“Kamu pasti doyan nulis ya, makanya bisa jadi wartawan?”

Pertanyaan itu menjadi sering didengar oleh saya ketika sudah diterima bekerja sebagai wartawan. Mulai dari hari pertama bekerja, hingga saat sekarang, beberapa teman suka menanyakan hal tersebut.

Jujur, saya suka bingung menanyakan. Sebab kalau ditanya saya doyan nulis, jawabannya mungkin tidak. Apakah ini merupakan bakat, saya sangat ragu untuk menyetujuinya.

Satu-satunya yang saya banggakan dari menulis, sebelum menjadi wartawan, hanyalah saat kelas 5 SD. Saat itu, saya mendapatkan nilai sempurna dalam TPB Bahasa Indonesia, untuk mengarang.

Setelah itu, saya sama sekali tak pernah merasa suka menulis. Hingga kemudian menjadi wartawan saat ini.

Namun, kalau ditanya, “Gimana sih caranya supaya jago atau setidanya bisa nulis?”, saya dengan mudah akan menjawabnya.

Simpel menurut saya kalau sekadar untuk bisa menulis. Kuncinya adalah membaca.


Begini hubungannya… Seorang bayi, sebelum bisa berbicara, harus melalui proses mendengar. Karena bisa mendengar, bayi akan mulai berbicara dengan kata-kata yang pernah didengarnya.

Begitu pula dengan menulis. Seseorang baru bisa menulis jika sudah bisa membaca.

Dalam proses yang lebih kompleks, proses menulis – entah itu sebuah cerita atau karya ilmiah, pasti akan didahulukan dengan membaca. Membaca menjadi pintu pertama untuk bisa menulis.

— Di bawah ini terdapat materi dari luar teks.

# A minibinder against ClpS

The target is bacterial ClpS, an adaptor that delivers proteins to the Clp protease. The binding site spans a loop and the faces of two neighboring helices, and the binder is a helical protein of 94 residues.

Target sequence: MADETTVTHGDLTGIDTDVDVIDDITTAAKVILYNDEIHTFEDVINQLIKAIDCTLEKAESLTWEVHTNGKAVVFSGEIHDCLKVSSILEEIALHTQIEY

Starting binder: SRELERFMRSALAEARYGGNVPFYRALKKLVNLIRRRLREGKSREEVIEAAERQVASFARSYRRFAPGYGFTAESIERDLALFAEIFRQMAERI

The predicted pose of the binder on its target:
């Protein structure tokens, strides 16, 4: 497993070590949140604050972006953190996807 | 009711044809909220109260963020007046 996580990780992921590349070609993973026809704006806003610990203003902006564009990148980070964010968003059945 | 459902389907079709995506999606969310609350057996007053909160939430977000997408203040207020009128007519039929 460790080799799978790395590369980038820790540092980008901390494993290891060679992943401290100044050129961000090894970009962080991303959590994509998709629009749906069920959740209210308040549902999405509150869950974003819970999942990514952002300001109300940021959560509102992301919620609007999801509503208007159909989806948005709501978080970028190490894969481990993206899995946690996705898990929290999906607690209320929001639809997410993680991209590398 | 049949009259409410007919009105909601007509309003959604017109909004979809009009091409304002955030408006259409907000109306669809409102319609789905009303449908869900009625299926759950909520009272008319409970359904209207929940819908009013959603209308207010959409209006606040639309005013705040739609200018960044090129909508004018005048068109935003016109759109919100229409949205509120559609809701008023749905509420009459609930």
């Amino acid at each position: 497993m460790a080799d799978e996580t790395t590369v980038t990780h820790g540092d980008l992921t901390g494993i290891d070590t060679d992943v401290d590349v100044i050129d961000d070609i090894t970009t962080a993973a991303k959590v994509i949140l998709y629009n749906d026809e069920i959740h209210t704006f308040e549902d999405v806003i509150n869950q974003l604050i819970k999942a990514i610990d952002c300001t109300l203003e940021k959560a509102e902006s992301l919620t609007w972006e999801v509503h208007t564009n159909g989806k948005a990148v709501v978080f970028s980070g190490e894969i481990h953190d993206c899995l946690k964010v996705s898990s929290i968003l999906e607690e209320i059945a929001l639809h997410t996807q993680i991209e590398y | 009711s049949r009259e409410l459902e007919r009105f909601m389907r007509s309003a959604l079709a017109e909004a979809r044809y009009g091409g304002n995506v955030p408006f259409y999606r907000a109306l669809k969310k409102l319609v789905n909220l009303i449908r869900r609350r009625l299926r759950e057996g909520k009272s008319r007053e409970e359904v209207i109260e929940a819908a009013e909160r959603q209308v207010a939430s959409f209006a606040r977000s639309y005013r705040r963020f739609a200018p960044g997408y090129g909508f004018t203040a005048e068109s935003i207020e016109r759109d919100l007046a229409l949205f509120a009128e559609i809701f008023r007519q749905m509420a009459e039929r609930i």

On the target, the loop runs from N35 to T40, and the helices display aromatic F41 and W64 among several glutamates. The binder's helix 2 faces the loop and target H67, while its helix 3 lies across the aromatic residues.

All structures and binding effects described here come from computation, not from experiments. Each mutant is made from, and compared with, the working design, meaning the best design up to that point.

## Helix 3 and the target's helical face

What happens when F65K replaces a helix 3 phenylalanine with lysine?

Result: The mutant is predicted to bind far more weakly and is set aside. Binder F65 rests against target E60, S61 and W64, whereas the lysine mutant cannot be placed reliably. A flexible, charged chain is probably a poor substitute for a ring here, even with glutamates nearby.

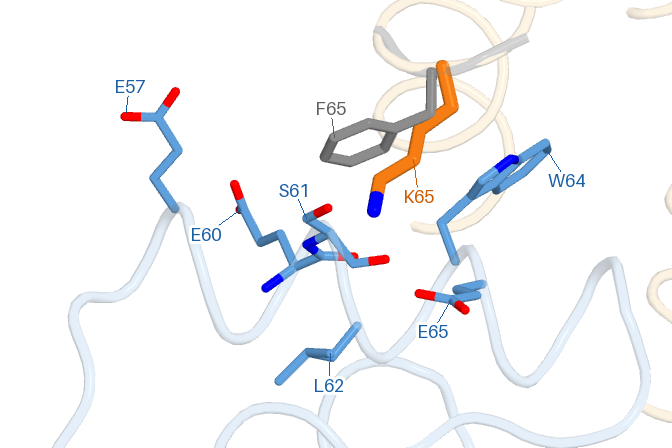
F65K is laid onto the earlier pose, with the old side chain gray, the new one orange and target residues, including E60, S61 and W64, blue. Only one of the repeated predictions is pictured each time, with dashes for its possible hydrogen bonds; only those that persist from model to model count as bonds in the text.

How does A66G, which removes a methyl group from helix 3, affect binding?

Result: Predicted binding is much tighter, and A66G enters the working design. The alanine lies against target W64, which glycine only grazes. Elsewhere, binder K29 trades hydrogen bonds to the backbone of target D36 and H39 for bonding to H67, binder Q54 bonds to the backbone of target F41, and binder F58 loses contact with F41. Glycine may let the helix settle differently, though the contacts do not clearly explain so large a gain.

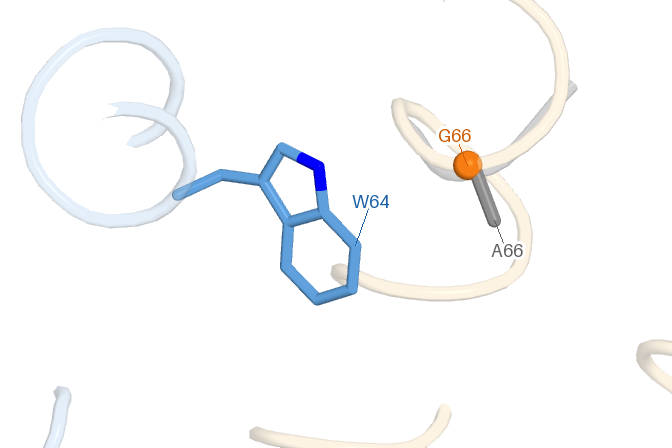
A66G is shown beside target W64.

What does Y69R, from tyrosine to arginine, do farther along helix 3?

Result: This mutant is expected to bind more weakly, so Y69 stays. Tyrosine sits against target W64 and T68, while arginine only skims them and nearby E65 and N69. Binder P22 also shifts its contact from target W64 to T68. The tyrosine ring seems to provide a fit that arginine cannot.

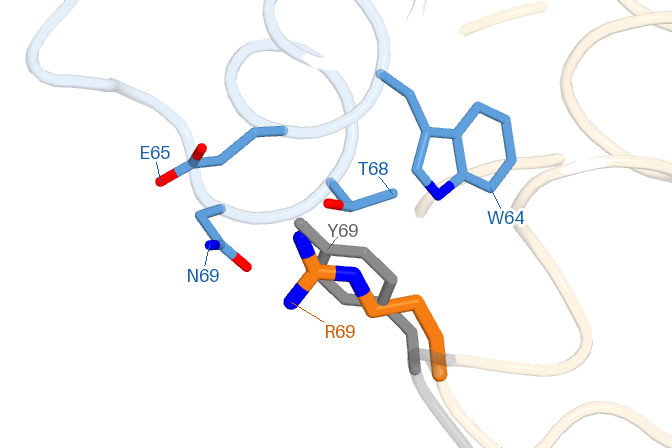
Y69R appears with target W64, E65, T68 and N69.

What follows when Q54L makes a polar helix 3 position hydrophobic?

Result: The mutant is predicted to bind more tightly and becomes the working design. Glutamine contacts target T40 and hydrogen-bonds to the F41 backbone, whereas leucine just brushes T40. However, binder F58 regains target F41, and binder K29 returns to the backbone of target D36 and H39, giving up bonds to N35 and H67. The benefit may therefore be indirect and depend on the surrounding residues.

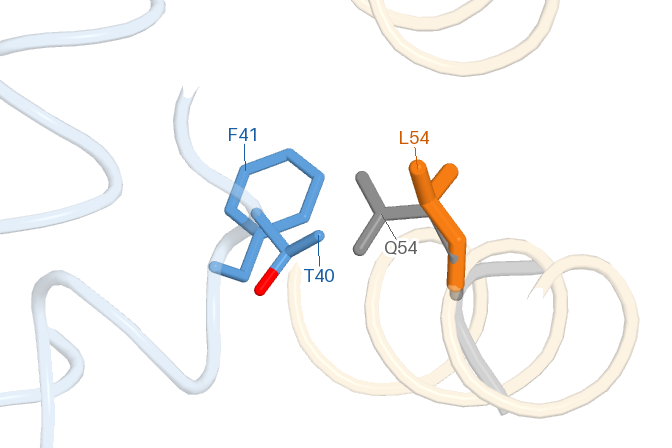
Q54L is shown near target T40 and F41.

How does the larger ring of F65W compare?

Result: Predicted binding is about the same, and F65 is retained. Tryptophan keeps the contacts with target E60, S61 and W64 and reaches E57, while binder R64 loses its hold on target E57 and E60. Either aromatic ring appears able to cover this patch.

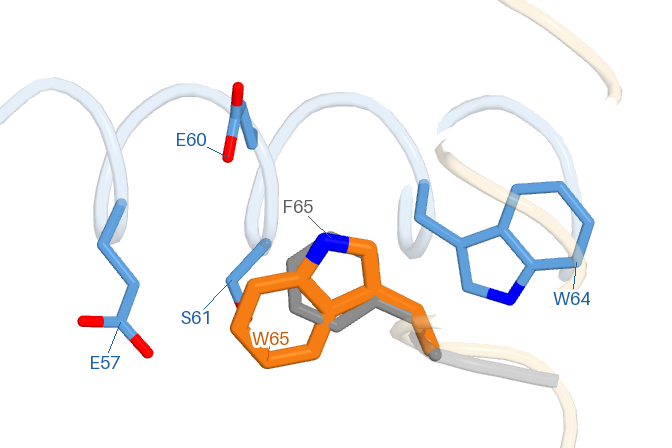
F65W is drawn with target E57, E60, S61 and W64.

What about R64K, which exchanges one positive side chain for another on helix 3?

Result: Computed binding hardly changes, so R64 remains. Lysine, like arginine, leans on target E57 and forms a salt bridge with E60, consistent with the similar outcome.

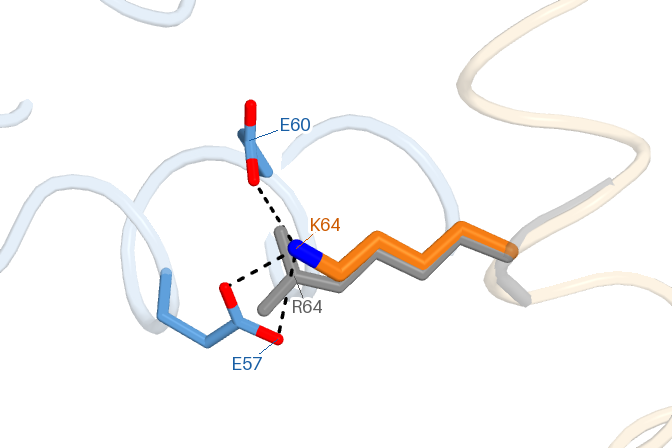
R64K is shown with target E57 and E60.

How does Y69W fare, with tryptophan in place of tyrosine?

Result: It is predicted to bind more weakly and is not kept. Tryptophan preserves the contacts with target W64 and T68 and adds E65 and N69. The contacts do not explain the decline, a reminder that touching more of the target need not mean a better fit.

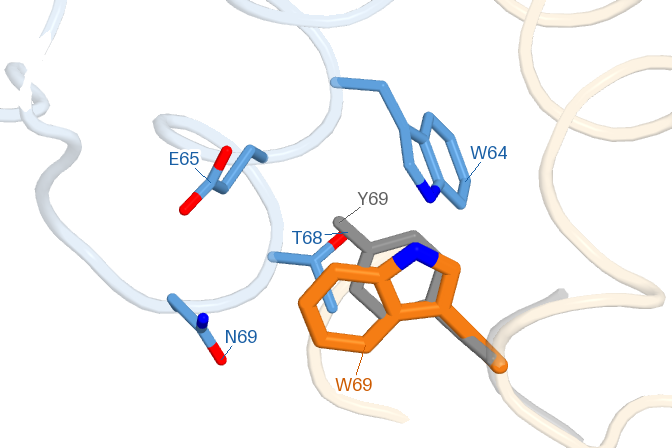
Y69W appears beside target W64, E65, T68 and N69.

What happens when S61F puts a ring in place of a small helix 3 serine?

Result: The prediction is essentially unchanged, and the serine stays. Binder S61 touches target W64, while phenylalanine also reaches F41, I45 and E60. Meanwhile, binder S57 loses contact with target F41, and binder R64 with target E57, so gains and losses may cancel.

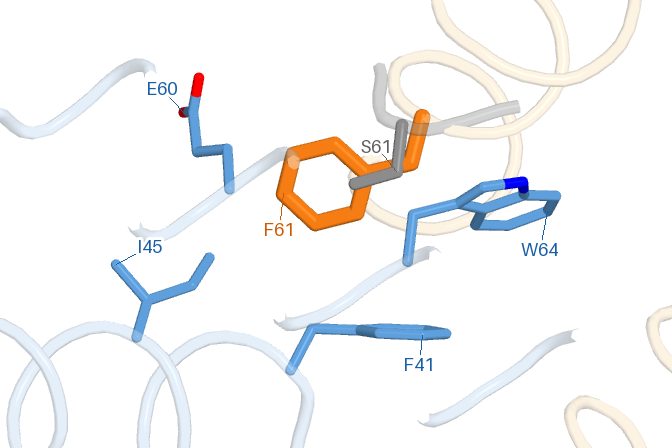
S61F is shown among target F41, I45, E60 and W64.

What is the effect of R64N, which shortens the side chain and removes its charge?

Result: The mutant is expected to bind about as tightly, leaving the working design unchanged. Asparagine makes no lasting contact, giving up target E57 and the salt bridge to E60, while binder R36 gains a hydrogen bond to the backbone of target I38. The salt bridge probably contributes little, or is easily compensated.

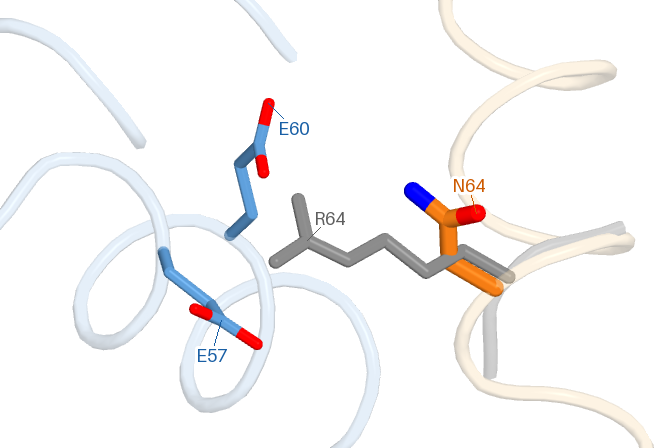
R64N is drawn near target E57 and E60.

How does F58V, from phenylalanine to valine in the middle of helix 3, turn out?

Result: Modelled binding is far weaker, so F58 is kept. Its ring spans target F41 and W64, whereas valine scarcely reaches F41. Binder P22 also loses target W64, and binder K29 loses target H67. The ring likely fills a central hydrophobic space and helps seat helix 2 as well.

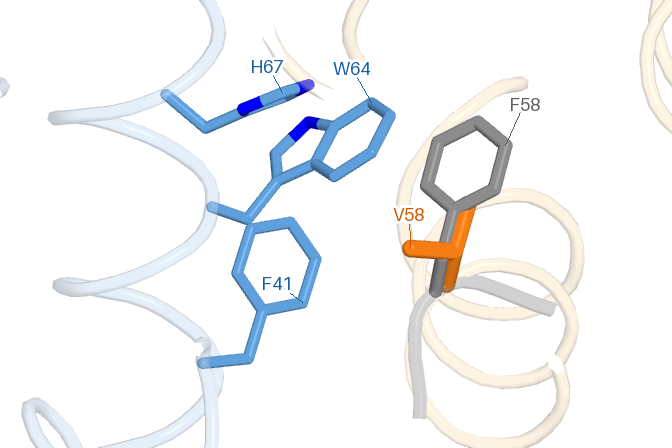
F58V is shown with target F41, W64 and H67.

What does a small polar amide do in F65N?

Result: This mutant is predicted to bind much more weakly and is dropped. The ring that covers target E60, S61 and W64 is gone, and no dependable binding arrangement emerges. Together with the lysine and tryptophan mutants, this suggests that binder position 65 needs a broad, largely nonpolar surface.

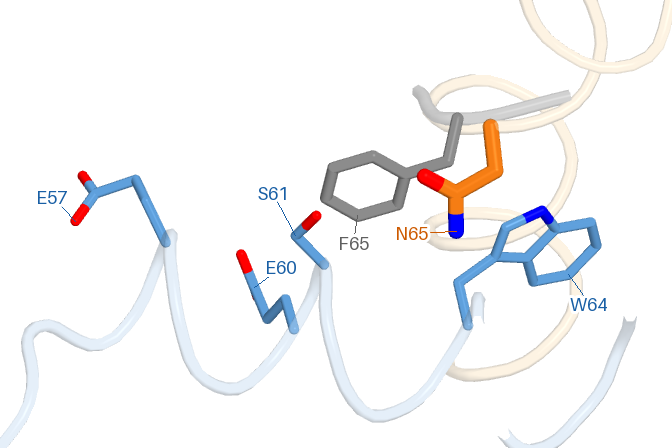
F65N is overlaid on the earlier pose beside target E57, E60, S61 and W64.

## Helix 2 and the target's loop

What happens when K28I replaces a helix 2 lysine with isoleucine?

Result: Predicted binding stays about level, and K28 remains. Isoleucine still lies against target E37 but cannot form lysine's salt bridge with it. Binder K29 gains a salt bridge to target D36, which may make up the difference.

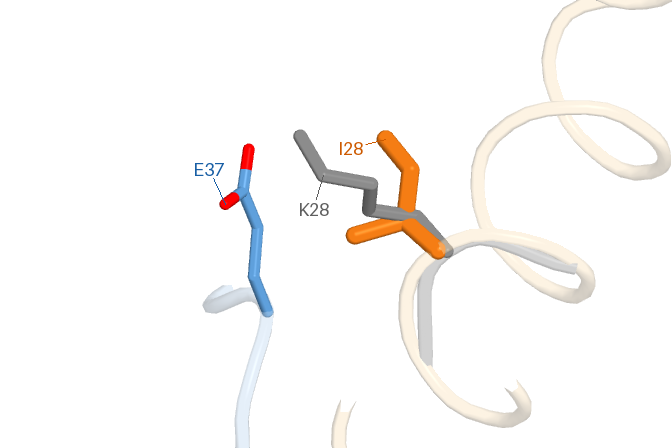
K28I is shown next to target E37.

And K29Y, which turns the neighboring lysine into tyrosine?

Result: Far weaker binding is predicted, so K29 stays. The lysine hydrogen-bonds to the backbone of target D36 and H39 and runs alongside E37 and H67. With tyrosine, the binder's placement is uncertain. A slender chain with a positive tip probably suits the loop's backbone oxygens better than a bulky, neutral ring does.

Laiknya bayi yang tak bisa langsung lancar dalam melafalkan kata-kata yang didengarnya, kita pun tak bisa langsung lancar menulis. Butuh proses yang bergantung pada beberapa hal.

Namun, ada suatu hal yang bisa ditentukan oleh kita sendiri. Seorang bayi bakal cerewet kalo orang-orang di dekatnya menjejalinya dengan beragam kata.

Begitu juga dengan menulis. Semakin banyak kita membaca – tahu rangkaian kalimat yang menyusunnya atau paham mengenai alur penulisannya, akan semakin memperlancar proses menulis.